Kir kelimesinin eş ve yakın anlamı, anlamdaşı Çirk, Leke, Pasak, Pislik, Şaibe

Fırtınalı kelimesinin eş ve yakın anlamı, anlamdaşı Karışık

Zarafetli kelimesinin eş ve yakın anlamı, anlamdaşı Zarif

Nihai kelimesinin eş ve yakın anlamı, anlamdaşı Son, Sonuncu, Sonsal

Çehre kelimesinin eş ve yakın anlamı, anlamdaşı Yüz, Sima, Görünüş, Kimlik, Suret, Somurtkanlık

Bırakmamak kelimesinin eş ve yakın anlamı, anlamdaşı Tutmak

Muhbir kelimesinin eş ve yakın anlamı, anlamdaşı Çuğul, Haberci, Jurnalci, Ele Veren, İhbar Eden

Refah kelimesinin eş ve yakın anlamı, anlamdaşı Bolluk, Gönenç, Genlik, Geçim Genişliği

Eş / Yakın Anlamlı Kelimeler-Sözcükler Sözlüğü

Arama Bölümü Sayfanın En Üst Kısmındadır.

EŞ VE YAKIN ANLAMLI / ANLAMDAŞ KELİMELER

Yazılışları ve okunuşları farklı anlamları aynı olan sözcüklere eş anlamlı (anlamdaş) kelimeler-sözcükler denir.

* Bunlar cümlede birbiriyle yer değiştirdiklerinde cümlenin anlamında değişiklik ve bozulma olmaz. Yukarıda örnekler verilmiştir.

* Sözcüklerin eş anlamlı olup olmadıkları, cümle içindeki kullanımlarından belli olur. Yani bir sözcüğün farklı cümlelerde değişik eş anlamları karşımıza çıkabilir.
Örnek :
- Kömür karası gözleri ışıl ışıl parlıyordu. (Kara-Siyah)
- Dost, kara günde belli olur. (Kara-Kötü)

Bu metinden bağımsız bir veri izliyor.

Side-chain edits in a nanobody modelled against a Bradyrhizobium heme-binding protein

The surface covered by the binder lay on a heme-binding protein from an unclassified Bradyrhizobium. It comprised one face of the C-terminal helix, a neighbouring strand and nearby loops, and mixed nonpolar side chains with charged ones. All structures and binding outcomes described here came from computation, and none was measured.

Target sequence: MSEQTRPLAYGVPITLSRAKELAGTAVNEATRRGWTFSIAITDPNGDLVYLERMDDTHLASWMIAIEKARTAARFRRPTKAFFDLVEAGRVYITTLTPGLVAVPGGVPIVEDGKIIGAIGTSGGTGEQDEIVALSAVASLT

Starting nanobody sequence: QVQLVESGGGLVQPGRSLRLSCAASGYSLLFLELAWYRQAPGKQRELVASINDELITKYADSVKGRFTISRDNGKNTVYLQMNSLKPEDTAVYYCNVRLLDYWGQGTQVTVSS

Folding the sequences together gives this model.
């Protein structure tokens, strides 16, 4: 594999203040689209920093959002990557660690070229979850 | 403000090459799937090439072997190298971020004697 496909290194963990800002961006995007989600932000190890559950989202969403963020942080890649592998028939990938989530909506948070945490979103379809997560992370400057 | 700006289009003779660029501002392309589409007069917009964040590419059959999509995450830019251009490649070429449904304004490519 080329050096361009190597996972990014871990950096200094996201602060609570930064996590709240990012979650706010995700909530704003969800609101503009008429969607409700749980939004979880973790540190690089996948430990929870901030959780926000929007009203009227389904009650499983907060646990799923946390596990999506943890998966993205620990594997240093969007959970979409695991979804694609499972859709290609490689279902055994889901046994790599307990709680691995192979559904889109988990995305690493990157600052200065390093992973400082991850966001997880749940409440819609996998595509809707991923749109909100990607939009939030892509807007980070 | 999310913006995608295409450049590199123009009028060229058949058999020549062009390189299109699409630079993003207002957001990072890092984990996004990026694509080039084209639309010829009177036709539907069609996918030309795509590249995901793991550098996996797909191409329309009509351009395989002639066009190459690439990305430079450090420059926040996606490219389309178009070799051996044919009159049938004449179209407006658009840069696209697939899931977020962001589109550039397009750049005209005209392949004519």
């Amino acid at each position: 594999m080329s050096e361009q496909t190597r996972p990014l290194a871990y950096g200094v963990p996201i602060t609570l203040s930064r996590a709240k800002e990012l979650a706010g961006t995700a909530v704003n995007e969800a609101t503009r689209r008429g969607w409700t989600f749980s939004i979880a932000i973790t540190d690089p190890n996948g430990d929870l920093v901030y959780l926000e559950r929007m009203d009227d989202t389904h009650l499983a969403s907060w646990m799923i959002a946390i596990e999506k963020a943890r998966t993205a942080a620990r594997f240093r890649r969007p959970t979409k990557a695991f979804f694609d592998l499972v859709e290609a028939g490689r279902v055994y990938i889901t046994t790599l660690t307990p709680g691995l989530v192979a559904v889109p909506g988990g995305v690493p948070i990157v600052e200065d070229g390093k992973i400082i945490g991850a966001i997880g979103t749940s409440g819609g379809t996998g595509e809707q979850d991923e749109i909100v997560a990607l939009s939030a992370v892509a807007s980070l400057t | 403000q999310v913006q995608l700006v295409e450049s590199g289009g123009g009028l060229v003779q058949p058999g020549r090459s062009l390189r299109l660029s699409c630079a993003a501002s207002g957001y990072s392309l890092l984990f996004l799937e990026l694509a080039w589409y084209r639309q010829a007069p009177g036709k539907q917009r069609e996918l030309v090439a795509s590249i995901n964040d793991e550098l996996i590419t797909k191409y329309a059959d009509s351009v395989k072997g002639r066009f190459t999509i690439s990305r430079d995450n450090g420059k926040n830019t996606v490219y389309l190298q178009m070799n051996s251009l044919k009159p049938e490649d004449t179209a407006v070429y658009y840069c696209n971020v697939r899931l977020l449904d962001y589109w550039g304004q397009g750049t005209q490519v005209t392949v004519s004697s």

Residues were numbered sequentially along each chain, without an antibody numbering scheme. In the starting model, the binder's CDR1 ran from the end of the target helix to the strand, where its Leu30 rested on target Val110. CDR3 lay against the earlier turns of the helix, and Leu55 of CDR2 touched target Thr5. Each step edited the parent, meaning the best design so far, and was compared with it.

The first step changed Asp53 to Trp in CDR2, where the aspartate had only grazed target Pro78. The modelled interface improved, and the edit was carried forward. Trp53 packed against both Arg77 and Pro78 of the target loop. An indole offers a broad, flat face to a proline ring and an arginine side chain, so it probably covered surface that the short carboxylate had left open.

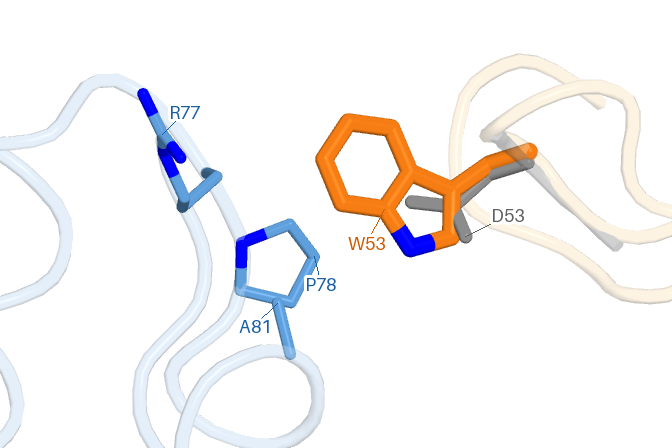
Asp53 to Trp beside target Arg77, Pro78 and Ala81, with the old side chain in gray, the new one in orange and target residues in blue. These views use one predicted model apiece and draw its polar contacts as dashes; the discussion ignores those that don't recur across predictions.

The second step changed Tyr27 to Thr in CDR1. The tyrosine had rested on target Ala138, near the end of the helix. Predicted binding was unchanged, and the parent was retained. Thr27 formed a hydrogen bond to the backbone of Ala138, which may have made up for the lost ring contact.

* Eş anlamlılıkla ilgili sorular, bazen "altı çizili sözcüğün cümleye kattığı anlam", "hangisinde...anlamı vardır?" gibi de sorulabilir.


Anlamdaş (eş anlamlı) olmadıkları halde zaman zaman birbirinin yerine kullanılan sözcüklere yakın anlamlı sözcükler denir. Bakmak, görmek, izlemek, seyretmek gibi.